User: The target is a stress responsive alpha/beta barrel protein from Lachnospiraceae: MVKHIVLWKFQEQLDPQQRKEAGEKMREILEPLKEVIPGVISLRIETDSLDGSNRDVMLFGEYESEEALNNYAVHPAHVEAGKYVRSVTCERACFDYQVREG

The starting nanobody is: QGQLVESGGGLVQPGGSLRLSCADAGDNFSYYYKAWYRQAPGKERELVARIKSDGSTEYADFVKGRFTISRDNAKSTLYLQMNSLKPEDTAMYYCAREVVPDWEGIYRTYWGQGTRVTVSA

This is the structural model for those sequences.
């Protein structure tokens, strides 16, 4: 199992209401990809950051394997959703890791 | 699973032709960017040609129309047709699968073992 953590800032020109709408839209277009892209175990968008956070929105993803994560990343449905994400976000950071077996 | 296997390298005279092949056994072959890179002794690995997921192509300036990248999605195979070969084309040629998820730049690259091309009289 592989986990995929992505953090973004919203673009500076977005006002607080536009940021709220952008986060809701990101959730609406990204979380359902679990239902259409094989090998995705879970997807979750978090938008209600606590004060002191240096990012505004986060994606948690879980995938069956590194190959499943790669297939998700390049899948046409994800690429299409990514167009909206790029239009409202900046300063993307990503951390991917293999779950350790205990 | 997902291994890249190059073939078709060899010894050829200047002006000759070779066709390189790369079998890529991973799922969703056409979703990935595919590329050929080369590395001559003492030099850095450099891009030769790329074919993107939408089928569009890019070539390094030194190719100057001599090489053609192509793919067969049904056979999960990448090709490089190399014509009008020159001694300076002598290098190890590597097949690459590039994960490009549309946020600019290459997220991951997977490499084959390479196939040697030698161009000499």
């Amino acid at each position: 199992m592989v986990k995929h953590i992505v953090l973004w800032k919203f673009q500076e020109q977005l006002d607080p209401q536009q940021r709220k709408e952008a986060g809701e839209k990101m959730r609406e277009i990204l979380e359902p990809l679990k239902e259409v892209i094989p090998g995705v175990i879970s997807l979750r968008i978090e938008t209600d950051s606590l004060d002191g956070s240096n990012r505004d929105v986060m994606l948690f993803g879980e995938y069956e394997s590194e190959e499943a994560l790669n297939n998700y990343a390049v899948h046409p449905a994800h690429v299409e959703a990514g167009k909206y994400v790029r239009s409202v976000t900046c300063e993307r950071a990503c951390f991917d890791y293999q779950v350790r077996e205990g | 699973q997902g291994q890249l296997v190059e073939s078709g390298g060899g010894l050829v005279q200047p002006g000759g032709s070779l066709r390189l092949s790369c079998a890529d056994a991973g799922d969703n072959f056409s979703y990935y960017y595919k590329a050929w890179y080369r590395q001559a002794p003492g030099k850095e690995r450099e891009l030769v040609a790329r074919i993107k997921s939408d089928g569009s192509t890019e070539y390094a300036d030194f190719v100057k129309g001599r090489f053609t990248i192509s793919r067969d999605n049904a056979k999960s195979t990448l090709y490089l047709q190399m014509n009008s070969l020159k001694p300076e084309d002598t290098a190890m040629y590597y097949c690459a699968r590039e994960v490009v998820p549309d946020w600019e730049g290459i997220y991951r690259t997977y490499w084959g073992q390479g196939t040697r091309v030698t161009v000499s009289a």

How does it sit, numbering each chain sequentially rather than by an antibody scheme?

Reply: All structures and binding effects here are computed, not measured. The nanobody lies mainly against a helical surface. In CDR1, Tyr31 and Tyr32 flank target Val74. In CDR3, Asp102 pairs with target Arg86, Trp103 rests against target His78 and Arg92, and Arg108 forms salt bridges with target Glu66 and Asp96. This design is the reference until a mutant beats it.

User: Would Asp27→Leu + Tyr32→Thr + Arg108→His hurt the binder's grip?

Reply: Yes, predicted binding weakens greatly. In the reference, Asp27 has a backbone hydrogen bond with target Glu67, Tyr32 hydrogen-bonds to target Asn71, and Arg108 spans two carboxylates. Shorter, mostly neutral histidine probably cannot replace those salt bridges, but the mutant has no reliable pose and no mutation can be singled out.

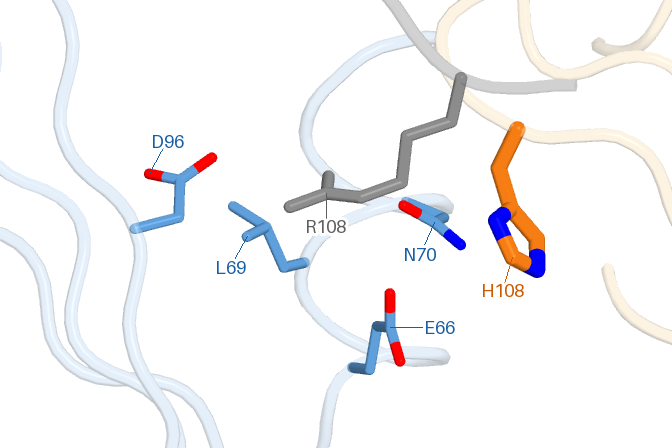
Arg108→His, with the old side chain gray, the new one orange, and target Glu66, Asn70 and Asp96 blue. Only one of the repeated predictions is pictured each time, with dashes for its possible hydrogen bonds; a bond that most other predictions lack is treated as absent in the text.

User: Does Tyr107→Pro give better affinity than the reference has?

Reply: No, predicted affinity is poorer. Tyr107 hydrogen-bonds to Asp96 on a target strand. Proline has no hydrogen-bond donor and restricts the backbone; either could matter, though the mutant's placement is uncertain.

*-*-*

Retype all of the listing word for word and skip the pictures.

→ **Answer to the exercise**:
User: The target is a stress responsive alpha/beta barrel protein from Lachnospiraceae: MVKHIVLWKFQEQLDPQQRKEAGEKMREILEPLKEVIPGVISLRIETDSLDGSNRDVMLFGEYESEEALNNYAVHPAHVEAGKYVRSVTCERACFDYQVREG

The starting nanobody is: QGQLVESGGGLVQPGGSLRLSCADAGDNFSYYYKAWYRQAPGKERELVARIKSDGSTEYADFVKGRFTISRDNAKSTLYLQMNSLKPEDTAMYYCAREVVPDWEGIYRTYWGQGTRVTVSA

This is the structural model for those sequences.
């Protein structure tokens, strides 16, 4: 199992209401990809950051394997959703890791 | 699973032709960017040609129309047709699968073992 953590800032020109709408839209277009892209175990968008956070929105993803994560990343449905994400976000950071077996 | 296997390298005279092949056994072959890179002794690995997921192509300036990248999605195979070969084309040629998820730049690259091309009289 592989986990995929992505953090973004919203673009500076977005006002607080536009940021709220952008986060809701990101959730609406990204979380359902679990239902259409094989090998995705879970997807979750978090938008209600606590004060002191240096990012505004986060994606948690879980995938069956590194190959499943790669297939998700390049899948046409994800690429299409990514167009909206790029239009409202900046300063993307990503951390991917293999779950350790205990 | 997902291994890249190059073939078709060899010894050829200047002006000759070779066709390189790369079998890529991973799922969703056409979703990935595919590329050929080369590395001559003492030099850095450099891009030769790329074919993107939408089928569009890019070539390094030194190719100057001599090489053609192509793919067969049904056979999960990448090709490089190399014509009008020159001694300076002598290098190890590597097949690459590039994960490009549309946020600019290459997220991951997977490499084959390479196939040697030698161009000499």
């Amino acid at each position: 199992m592989v986990k995929h953590i992505v953090l973004w800032k919203f673009q500076e020109q977005l006002d607080p209401q536009q940021r709220k709408e952008a986060g809701e839209k990101m959730r609406e277009i990204l979380e359902p990809l679990k239902e259409v892209i094989p090998g995705v175990i879970s997807l979750r968008i978090e938008t209600d950051s606590l004060d002191g956070s240096n990012r505004d929105v986060m994606l948690f993803g879980e995938y069956e394997s590194e190959e499943a994560l790669n297939n998700y990343a390049v899948h046409p449905a994800h690429v299409e959703a990514g167009k909206y994400v790029r239009s409202v976000t900046c300063e993307r950071a990503c951390f991917d890791y293999q779950v350790r077996e205990g | 699973q997902g291994q890249l296997v190059e073939s078709g390298g060899g010894l050829v005279q200047p002006g000759g032709s070779l066709r390189l092949s790369c079998a890529d056994a991973g799922d969703n072959f056409s979703y990935y960017y595919k590329a050929w890179y080369r590395q001559a002794p003492g030099k850095e690995r450099e891009l030769v040609a790329r074919i993107k997921s939408d089928g569009s192509t890019e070539y390094a300036d030194f190719v100057k129309g001599r090489f053609t990248i192509s793919r067969d999605n049904a056979k999960s195979t990448l090709y490089l047709q190399m014509n009008s070969l020159k001694p300076e084309d002598t290098a190890m040629y590597y097949c690459a699968r590039e994960v490009v998820p549309d946020w600019e730049g290459i997220y991951r690259t997977y490499w084959g073992q390479g196939t040697r091309v030698t161009v000499s009289a």

How does it sit, numbering each chain sequentially rather than by an antibody scheme?

Reply: All structures and binding effects here are computed, not measured. The nanobody lies mainly against a helical surface. In CDR1, Tyr31 and Tyr32 flank target Val74. In CDR3, Asp102 pairs with target Arg86, Trp103 rests against target His78 and Arg92, and Arg108 forms salt bridges with target Glu66 and Asp96. This design is the reference until a mutant beats it.

User: Would Asp27→Leu + Tyr32→Thr + Arg108→His hurt the binder's grip?

Reply: Yes, predicted binding weakens greatly. In the reference, Asp27 has a backbone hydrogen bond with target Glu67, Tyr32 hydrogen-bonds to target Asn71, and Arg108 spans two carboxylates. Shorter, mostly neutral histidine probably cannot replace those salt bridges, but the mutant has no reliable pose and no mutation can be singled out.

Arg108→His, with the old side chain gray, the new one orange, and target Glu66, Asn70 and Asp96 blue. Only one of the repeated predictions is pictured each time, with dashes for its possible hydrogen bonds; a bond that most other predictions lack is treated as absent in the text.

User: Does Tyr107→Pro give better affinity than the reference has?

Reply: No, predicted affinity is poorer. Tyr107 hydrogen-bonds to Asp96 on a target strand. Proline has no hydrogen-bond donor and restricts the backbone; either could matter, though the mutant's placement is uncertain.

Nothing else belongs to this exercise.